Slowly, perhaps. Cellphones have been useless here since they were invented.
As I recall the E-rate was imposed by Agore to wire all the schools for the internet he invented.
It looks like a creative attempt to mislead.
Access does not mean you actually have it, it means you could have it.
They're also using zip codes, and if a person or a few can get it in that zip code, but not everybody, that zip counts as having access to it.
Pretty slick.
Exactly. That numer will also never reach 100% because a certain percentage of the phone lines in this country are too far and remote for even ADSL.

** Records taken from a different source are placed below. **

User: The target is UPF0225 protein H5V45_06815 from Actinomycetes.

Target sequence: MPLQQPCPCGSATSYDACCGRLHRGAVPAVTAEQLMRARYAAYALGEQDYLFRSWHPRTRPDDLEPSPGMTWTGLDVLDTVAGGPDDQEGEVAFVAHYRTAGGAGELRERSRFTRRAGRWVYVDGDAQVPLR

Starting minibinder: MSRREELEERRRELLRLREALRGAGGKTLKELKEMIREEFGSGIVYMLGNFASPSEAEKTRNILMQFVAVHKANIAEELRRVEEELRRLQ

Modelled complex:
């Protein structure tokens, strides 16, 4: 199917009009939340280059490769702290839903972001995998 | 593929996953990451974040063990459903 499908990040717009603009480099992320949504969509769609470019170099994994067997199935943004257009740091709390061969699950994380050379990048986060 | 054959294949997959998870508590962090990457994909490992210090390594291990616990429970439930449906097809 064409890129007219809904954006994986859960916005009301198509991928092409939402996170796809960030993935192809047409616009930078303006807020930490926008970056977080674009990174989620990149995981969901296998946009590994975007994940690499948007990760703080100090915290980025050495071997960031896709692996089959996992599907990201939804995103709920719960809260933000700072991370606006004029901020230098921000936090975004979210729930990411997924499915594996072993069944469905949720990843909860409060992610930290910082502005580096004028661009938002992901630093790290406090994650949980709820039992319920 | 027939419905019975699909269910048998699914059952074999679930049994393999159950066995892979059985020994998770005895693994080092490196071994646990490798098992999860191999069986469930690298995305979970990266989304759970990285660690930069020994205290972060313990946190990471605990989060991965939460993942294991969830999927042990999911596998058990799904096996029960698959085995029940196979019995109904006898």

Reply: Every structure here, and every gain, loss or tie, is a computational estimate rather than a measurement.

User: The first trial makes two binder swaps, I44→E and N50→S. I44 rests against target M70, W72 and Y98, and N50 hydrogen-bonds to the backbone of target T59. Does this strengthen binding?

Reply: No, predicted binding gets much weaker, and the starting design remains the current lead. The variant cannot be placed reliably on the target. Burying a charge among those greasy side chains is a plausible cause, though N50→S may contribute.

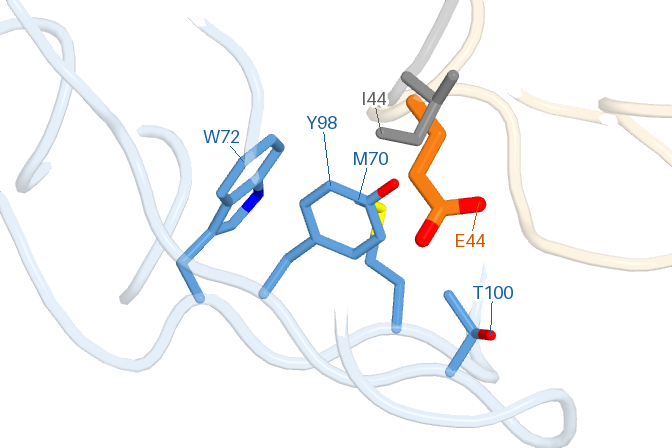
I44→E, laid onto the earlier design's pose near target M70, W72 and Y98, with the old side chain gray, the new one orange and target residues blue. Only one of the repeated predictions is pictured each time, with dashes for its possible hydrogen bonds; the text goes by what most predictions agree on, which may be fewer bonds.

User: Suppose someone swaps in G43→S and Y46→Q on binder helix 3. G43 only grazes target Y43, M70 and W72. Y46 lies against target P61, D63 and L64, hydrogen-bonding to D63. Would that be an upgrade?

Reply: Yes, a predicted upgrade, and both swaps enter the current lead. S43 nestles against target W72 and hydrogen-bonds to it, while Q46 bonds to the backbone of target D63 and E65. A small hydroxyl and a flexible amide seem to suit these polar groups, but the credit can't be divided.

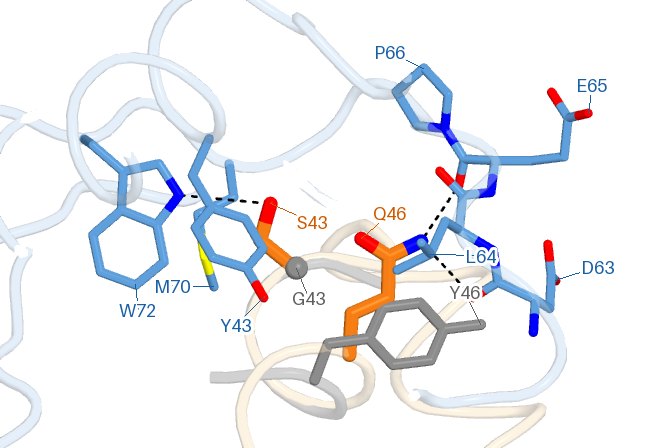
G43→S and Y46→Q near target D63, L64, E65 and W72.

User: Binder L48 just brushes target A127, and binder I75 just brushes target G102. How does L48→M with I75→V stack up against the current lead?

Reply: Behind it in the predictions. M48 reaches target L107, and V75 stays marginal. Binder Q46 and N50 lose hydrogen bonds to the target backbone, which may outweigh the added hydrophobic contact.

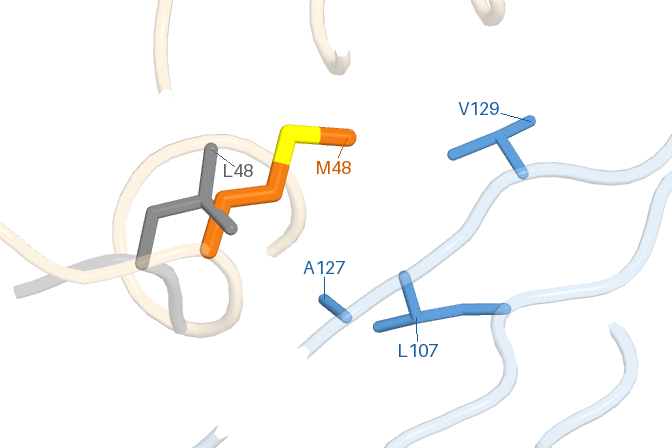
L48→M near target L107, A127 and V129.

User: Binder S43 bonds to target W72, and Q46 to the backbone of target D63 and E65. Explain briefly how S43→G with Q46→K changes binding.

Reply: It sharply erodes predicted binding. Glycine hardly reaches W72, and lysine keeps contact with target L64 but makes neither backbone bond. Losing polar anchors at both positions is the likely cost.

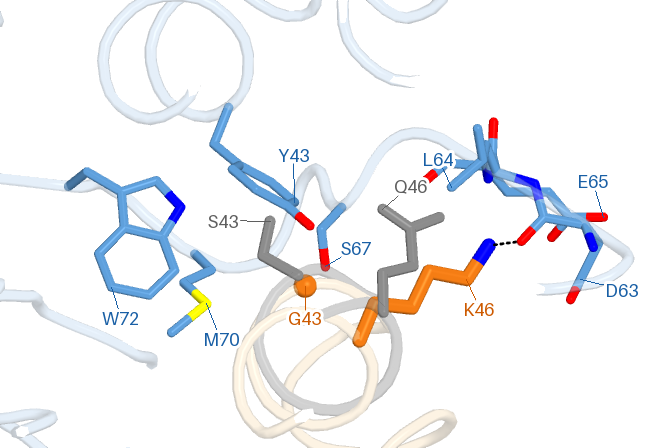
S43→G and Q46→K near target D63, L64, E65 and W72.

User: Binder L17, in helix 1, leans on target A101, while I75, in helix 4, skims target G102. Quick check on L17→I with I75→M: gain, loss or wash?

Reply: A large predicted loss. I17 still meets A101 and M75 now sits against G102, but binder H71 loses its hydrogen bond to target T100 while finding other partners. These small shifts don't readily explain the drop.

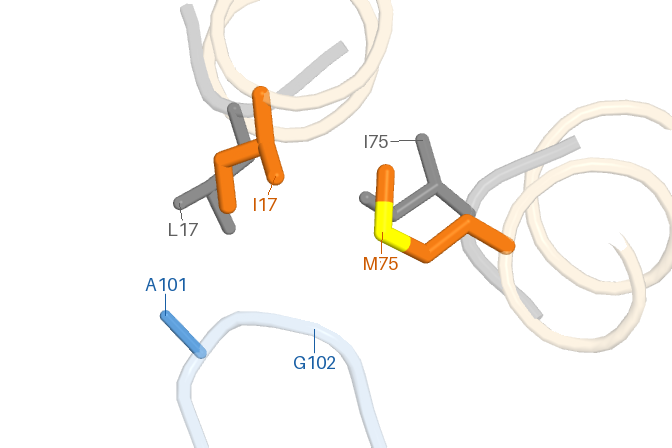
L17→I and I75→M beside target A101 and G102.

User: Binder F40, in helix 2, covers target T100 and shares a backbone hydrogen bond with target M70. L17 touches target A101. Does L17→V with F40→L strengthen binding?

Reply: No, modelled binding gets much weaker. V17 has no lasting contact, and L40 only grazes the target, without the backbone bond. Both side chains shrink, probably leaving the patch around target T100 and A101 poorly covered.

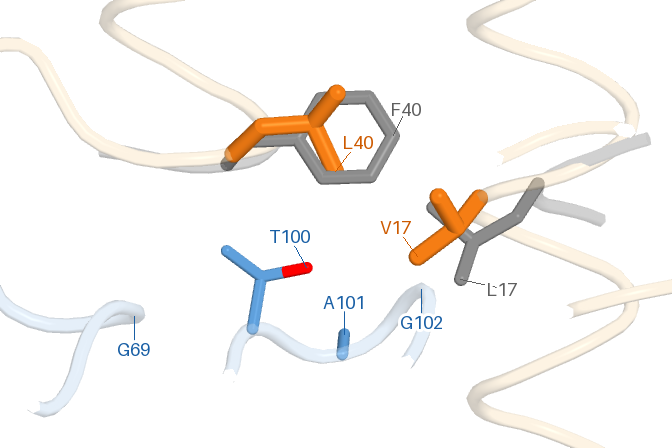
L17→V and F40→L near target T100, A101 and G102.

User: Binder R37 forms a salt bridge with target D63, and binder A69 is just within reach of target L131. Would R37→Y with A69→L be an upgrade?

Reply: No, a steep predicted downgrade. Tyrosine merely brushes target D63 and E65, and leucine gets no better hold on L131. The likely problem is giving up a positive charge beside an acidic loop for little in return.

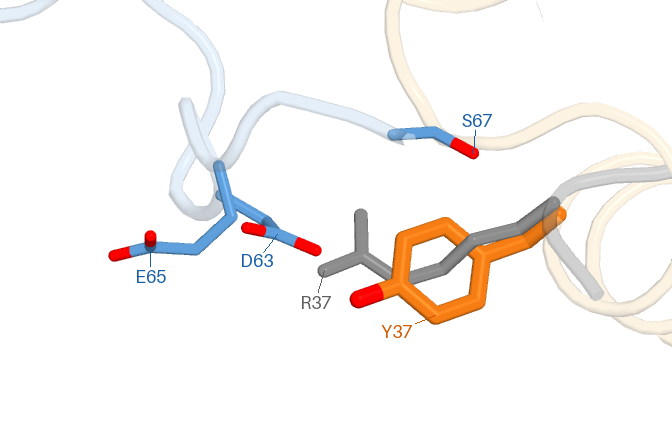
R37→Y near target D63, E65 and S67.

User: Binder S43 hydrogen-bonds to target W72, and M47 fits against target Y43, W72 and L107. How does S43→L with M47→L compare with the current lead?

All the schools here were wired under E-Rate back in 1996. They have their own T-1 connection and each have one server.
when you say phone....you mean land line or cell? There are more insane "taxes" on cell bills than regualar land line bills
You still have Dialup?! It's the 21st century! I thought Dialup was a thing of the past, gone away with the likes horse-drawn carriages and phonographs!
I would prefer that the Rats get plenty of credit for this fiasco.
You're 18 years old, right?
It's actually cheaper for me to use a cell phone in these parts, and I'm not 18.
Yep. Cable modems access isn't made available here, and I'm 20 miles beyond the "last mile" for ADSL. I assume you've never been to rural America.
That came out wrong - ignore.
I have dial-up as well. Mine is pretty fast and only cost 10.95 a month. The federal tax on telephone bills goes back to WW11 and was supposed to be removed as soon as the war was paid for. HA HA HA I pay 6.50 for the FCC Network Acces tax.
What planet you from again?
Government takes $$$ from workin' folks; and puts computers
and fibre-optic internet in the "Poor inter-city schools"
The Phone Co. and the Cable people, have to make $$$ to stay in business.
Some markets just don't tempt some "Capitalists".